Il premio Ignobel (che poi sarebbe Ig-Nobel) è un ironico riconoscimento che ogni anno, nella solenne cornice dell’università di Harvard, viene assegnato a ricerche assurde e paradossali, «che prima fanno ridere ma poi fanno pensare». Inaugurato nel 1991, nel corso degli anni ha premiato studi sulle scene di clisteri raffigurate sugli antichi vasi Maya, sui benefici del didgeridoo nella cura delle apnee notturne e sullo stato fisico dei gatti, che sono solidi ma a volte si comportano da fluidi, prendendo la forma di qualunque scatola in cui decidono di infilarsi.

Gli Ignobel 2023 verranno proclamati in settembre, ma forse possiamo già suggerire per la rosa delle ricerche vincitrici quella realizzata da Andrew Killingworth della Pennsylvania University, che ha accertato che i soldi dànno davvero la felicità. L’unico handicap potrebbe essere che questa indagine scientifica non fa «prima ridere e poi pensare», ma fa fare le due cose contemporaneamente: prima si ride, pensando che sussistano ancora ragionevoli dubbi sul legame fra denaro e felicità, tanto da doverlo esplorare scientificamente, e poi si pensa, ridendo, che qualcuno ha finanziato un accademico di una prestigiosa università americana per dimostrare una tesi facilmente verificabile interrogando parenti e vicini di casa, oppure, se si ritiene che il metodo scientifico debba passare per l’esperienza personale, sbarazzandosi dei propri beni fino all’ultimo centesimo per misurarne l’effetto sul proprio umore.

Fa ancora più ridere e pensare il fatto che la ricerca di Killingworth nasca per confutare una ricerca del 2010 sullo stesso argomento, prodotta da due veri Nobel per l’economia, Daniel Kahnemann e Angus Deaton.

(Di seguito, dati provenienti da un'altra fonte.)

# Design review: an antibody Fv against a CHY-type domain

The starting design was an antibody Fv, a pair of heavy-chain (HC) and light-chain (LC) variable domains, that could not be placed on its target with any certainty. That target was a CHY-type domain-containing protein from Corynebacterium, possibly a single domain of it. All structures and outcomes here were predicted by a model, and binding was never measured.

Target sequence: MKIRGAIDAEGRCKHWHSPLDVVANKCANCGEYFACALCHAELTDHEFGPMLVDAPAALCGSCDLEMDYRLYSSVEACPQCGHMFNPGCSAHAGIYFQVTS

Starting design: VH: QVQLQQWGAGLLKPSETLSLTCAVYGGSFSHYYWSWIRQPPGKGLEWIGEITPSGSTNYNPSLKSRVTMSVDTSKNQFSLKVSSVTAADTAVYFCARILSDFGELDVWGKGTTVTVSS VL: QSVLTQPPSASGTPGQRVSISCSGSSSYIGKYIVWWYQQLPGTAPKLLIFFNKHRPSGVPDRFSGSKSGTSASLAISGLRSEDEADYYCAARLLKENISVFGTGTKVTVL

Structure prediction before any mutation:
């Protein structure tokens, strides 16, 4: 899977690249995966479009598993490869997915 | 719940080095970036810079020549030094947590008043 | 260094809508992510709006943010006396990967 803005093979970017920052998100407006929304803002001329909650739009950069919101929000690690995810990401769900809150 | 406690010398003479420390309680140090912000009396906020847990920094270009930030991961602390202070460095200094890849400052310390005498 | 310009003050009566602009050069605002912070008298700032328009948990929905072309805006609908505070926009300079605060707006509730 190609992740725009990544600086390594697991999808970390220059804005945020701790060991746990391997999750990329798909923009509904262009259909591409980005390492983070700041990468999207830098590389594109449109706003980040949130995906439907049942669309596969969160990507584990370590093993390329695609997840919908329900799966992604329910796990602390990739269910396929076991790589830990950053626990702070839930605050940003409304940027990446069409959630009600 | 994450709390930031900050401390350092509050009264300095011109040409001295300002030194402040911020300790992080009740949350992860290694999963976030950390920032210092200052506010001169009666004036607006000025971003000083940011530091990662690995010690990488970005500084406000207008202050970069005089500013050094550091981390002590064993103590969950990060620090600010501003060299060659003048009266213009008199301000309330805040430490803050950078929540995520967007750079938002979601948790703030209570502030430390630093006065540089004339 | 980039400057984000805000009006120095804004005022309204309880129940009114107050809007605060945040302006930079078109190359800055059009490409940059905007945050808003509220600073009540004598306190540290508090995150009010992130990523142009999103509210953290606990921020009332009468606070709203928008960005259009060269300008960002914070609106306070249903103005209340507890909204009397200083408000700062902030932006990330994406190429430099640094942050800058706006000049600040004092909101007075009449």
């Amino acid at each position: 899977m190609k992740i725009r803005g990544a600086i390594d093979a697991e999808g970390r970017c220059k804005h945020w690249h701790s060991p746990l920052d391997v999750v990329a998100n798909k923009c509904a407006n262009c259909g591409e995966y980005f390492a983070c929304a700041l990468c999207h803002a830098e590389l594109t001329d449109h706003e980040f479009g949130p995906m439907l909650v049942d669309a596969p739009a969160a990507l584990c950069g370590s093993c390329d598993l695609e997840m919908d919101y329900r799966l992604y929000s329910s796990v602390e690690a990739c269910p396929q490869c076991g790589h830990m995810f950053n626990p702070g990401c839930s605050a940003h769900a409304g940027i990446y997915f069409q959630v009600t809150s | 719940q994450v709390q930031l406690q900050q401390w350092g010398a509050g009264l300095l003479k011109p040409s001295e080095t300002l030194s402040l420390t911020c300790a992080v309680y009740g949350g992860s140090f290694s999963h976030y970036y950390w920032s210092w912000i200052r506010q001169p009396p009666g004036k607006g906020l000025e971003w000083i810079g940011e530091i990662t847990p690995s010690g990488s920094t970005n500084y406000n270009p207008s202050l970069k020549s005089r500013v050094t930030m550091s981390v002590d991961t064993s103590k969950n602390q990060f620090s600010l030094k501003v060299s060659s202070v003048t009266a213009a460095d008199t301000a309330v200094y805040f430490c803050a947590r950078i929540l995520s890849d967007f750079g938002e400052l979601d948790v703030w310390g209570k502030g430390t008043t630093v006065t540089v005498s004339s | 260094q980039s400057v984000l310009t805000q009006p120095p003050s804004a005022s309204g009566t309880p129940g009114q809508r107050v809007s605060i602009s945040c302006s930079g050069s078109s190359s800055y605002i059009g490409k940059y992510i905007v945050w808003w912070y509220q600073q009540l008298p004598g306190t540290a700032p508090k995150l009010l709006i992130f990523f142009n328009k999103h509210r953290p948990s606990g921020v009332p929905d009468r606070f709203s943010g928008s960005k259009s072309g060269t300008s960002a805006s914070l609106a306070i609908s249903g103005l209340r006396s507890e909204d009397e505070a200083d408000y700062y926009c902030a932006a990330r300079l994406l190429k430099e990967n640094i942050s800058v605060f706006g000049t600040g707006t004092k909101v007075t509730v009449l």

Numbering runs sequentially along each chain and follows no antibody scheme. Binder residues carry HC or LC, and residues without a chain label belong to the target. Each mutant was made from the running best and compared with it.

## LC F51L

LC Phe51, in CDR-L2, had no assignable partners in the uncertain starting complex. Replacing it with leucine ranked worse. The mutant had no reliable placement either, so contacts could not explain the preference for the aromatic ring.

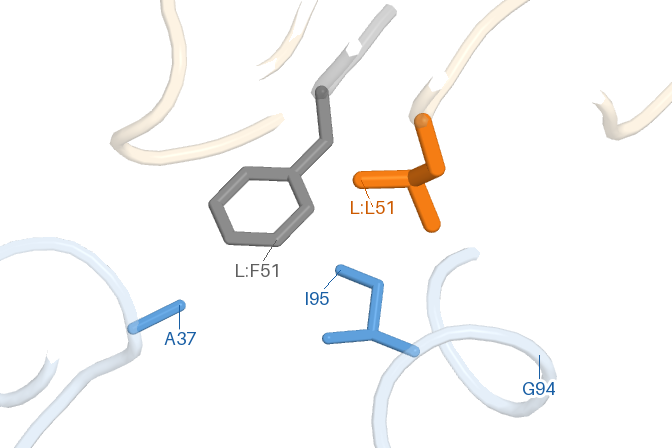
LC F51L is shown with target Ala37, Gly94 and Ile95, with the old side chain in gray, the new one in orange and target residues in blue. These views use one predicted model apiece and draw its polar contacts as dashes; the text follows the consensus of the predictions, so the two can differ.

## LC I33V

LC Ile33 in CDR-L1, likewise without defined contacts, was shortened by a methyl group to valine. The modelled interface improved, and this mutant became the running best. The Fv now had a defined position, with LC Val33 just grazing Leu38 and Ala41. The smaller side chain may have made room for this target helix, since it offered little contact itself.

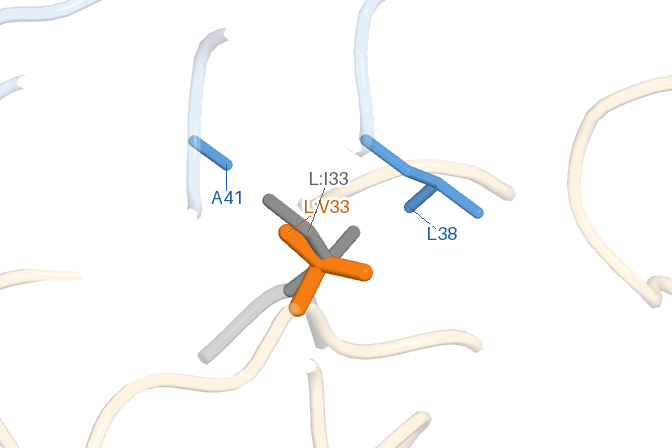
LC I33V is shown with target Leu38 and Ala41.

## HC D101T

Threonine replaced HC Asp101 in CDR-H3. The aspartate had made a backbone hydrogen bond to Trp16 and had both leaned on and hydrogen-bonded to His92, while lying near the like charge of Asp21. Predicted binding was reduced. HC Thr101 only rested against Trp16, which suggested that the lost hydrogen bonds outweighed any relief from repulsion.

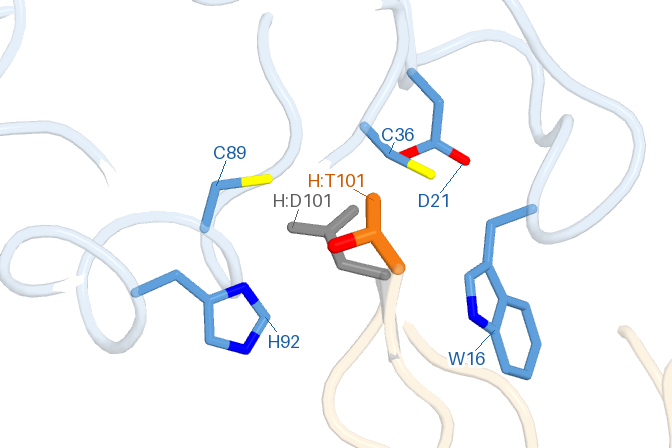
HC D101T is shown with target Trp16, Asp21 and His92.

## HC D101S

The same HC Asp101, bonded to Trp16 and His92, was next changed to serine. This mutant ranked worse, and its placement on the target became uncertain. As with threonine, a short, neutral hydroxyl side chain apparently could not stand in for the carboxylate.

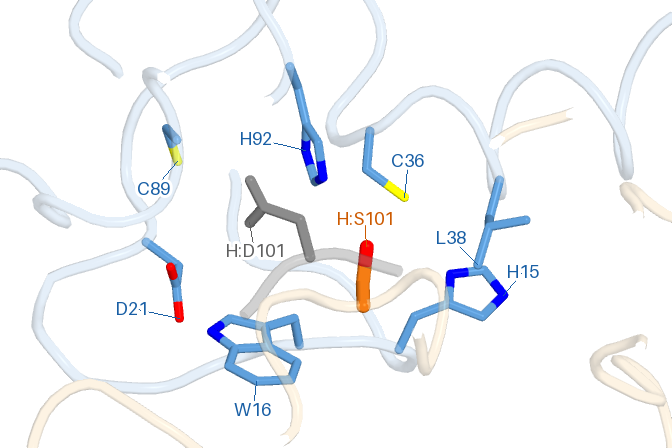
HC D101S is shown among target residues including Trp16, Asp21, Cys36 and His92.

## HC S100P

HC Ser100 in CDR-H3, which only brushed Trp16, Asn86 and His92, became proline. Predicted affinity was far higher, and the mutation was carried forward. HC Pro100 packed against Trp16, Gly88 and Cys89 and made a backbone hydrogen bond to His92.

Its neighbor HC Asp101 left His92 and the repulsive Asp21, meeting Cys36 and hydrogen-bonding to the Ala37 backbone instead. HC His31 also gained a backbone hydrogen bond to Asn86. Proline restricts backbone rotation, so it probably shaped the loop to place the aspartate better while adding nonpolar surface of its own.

Perché, i due luminari sostenevano che il denaro non rende felici? No, ma teorizzavano che esiste un livello di ricchezza al quale corrisponde un plateau di felicità. Ovvero: chi è ricco non è meno felice di chi è schifosamente ricco. Quando hai un tot di milioni, un milione in più non ti fa più saltare di gioia, al massimo ti strappa un sorrisetto annoiato. La tesi di Kahnemann e Deaton deve aver gettato il tormentoso seme dell’incertezza nel cuore degli schifosamente ricchi, che hanno cominciato a preoccuparsi: davvero non diventiamo più felici se facciamo più soldi? Dài, arricchiamoci ancora un po’ per vedere se è proprio così. Infatti l’1 per cento di popolazione più ricca del mondo negli ultimi tre anni ha visto crescere il proprio patrimonio complessivo al ritmo di 2,7 miliardi di dollari al giorno.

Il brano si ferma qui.